Start of RECORDS FOR THE TASK
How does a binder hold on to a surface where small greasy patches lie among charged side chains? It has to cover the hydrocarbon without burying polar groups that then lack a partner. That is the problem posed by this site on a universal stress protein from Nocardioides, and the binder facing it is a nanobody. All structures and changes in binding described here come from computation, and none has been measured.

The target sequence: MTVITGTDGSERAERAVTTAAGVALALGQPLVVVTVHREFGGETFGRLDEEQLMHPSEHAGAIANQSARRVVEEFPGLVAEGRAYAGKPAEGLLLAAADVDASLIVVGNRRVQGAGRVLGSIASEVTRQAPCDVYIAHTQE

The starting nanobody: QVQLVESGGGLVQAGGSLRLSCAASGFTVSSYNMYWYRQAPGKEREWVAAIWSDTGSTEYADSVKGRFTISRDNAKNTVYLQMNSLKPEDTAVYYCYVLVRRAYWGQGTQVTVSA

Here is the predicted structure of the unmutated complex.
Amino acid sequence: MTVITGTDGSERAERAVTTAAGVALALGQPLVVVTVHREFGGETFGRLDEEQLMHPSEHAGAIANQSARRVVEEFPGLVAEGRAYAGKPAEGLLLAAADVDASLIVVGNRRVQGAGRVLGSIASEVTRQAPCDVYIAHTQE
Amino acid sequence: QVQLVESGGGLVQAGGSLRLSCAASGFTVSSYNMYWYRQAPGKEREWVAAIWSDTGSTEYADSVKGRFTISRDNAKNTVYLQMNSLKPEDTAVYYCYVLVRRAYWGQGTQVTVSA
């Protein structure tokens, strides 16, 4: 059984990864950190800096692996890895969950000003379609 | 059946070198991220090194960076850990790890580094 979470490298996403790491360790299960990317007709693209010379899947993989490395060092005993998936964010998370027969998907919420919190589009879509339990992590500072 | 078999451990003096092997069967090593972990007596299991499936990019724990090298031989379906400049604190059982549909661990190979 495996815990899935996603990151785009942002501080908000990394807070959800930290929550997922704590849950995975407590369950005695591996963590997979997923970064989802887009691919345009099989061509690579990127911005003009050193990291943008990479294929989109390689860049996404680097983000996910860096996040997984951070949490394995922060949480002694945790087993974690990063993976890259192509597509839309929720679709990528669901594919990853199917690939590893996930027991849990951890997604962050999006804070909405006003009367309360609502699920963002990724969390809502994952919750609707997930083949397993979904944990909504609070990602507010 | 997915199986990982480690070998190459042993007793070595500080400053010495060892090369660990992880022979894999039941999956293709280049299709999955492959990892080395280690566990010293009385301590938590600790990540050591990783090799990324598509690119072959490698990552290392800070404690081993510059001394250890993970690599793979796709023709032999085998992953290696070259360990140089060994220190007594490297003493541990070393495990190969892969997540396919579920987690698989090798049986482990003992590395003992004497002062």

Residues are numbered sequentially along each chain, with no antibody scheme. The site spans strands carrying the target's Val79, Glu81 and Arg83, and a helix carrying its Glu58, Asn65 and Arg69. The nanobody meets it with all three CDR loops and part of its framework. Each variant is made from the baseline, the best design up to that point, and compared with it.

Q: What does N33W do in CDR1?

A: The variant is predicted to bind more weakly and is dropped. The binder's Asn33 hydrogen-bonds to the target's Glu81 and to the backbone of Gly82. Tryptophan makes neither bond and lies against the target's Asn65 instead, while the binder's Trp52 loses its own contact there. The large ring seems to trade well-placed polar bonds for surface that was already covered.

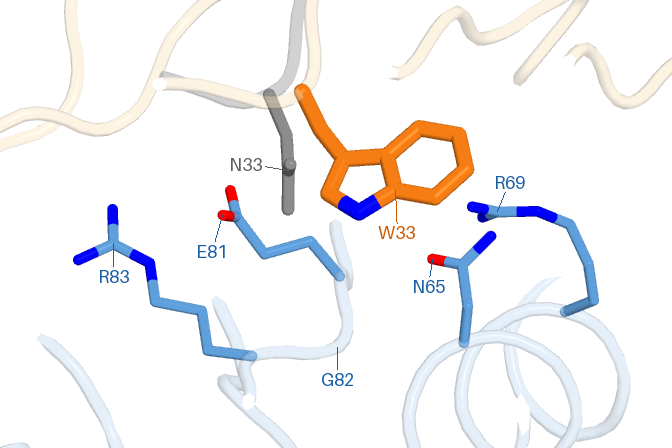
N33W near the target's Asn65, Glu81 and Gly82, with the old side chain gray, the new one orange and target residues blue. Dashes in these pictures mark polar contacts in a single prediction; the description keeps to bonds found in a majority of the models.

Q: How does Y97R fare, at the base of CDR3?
End of RECORDS FOR THE TASK
▶ INSTRUCTIONS TO FOLLOW: Every record above must be printed exactly, except for its images.

▶ TASK ANSWER:
How does a binder hold on to a surface where small greasy patches lie among charged side chains? It has to cover the hydrocarbon without burying polar groups that then lack a partner. That is the problem posed by this site on a universal stress protein from Nocardioides, and the binder facing it is a nanobody. All structures and changes in binding described here come from computation, and none has been measured.

The target sequence: MTVITGTDGSERAERAVTTAAGVALALGQPLVVVTVHREFGGETFGRLDEEQLMHPSEHAGAIANQSARRVVEEFPGLVAEGRAYAGKPAEGLLLAAADVDASLIVVGNRRVQGAGRVLGSIASEVTRQAPCDVYIAHTQE

The starting nanobody: QVQLVESGGGLVQAGGSLRLSCAASGFTVSSYNMYWYRQAPGKEREWVAAIWSDTGSTEYADSVKGRFTISRDNAKNTVYLQMNSLKPEDTAVYYCYVLVRRAYWGQGTQVTVSA

Here is the predicted structure of the unmutated complex.
Amino acid sequence: MTVITGTDGSERAERAVTTAAGVALALGQPLVVVTVHREFGGETFGRLDEEQLMHPSEHAGAIANQSARRVVEEFPGLVAEGRAYAGKPAEGLLLAAADVDASLIVVGNRRVQGAGRVLGSIASEVTRQAPCDVYIAHTQE
Amino acid sequence: QVQLVESGGGLVQAGGSLRLSCAASGFTVSSYNMYWYRQAPGKEREWVAAIWSDTGSTEYADSVKGRFTISRDNAKNTVYLQMNSLKPEDTAVYYCYVLVRRAYWGQGTQVTVSA
């Protein structure tokens, strides 16, 4: 059984990864950190800096692996890895969950000003379609 | 059946070198991220090194960076850990790890580094 979470490298996403790491360790299960990317007709693209010379899947993989490395060092005993998936964010998370027969998907919420919190589009879509339990992590500072 | 078999451990003096092997069967090593972990007596299991499936990019724990090298031989379906400049604190059982549909661990190979 495996815990899935996603990151785009942002501080908000990394807070959800930290929550997922704590849950995975407590369950005695591996963590997979997923970064989802887009691919345009099989061509690579990127911005003009050193990291943008990479294929989109390689860049996404680097983000996910860096996040997984951070949490394995922060949480002694945790087993974690990063993976890259192509597509839309929720679709990528669901594919990853199917690939590893996930027991849990951890997604962050999006804070909405006003009367309360609502699920963002990724969390809502994952919750609707997930083949397993979904944990909504609070990602507010 | 997915199986990982480690070998190459042993007793070595500080400053010495060892090369660990992880022979894999039941999956293709280049299709999955492959990892080395280690566990010293009385301590938590600790990540050591990783090799990324598509690119072959490698990552290392800070404690081993510059001394250890993970690599793979796709023709032999085998992953290696070259360990140089060994220190007594490297003493541990070393495990190969892969997540396919579920987690698989090798049986482990003992590395003992004497002062």

Residues are numbered sequentially along each chain, with no antibody scheme. The site spans strands carrying the target's Val79, Glu81 and Arg83, and a helix carrying its Glu58, Asn65 and Arg69. The nanobody meets it with all three CDR loops and part of its framework. Each variant is made from the baseline, the best design up to that point, and compared with it.

Q: What does N33W do in CDR1?

A: The variant is predicted to bind more weakly and is dropped. The binder's Asn33 hydrogen-bonds to the target's Glu81 and to the backbone of Gly82. Tryptophan makes neither bond and lies against the target's Asn65 instead, while the binder's Trp52 loses its own contact there. The large ring seems to trade well-placed polar bonds for surface that was already covered.

N33W near the target's Asn65, Glu81 and Gly82, with the old side chain gray, the new one orange and target residues blue. Dashes in these pictures mark polar contacts in a single prediction; the description keeps to bonds found in a majority of the models.

Q: How does Y97R fare, at the base of CDR3?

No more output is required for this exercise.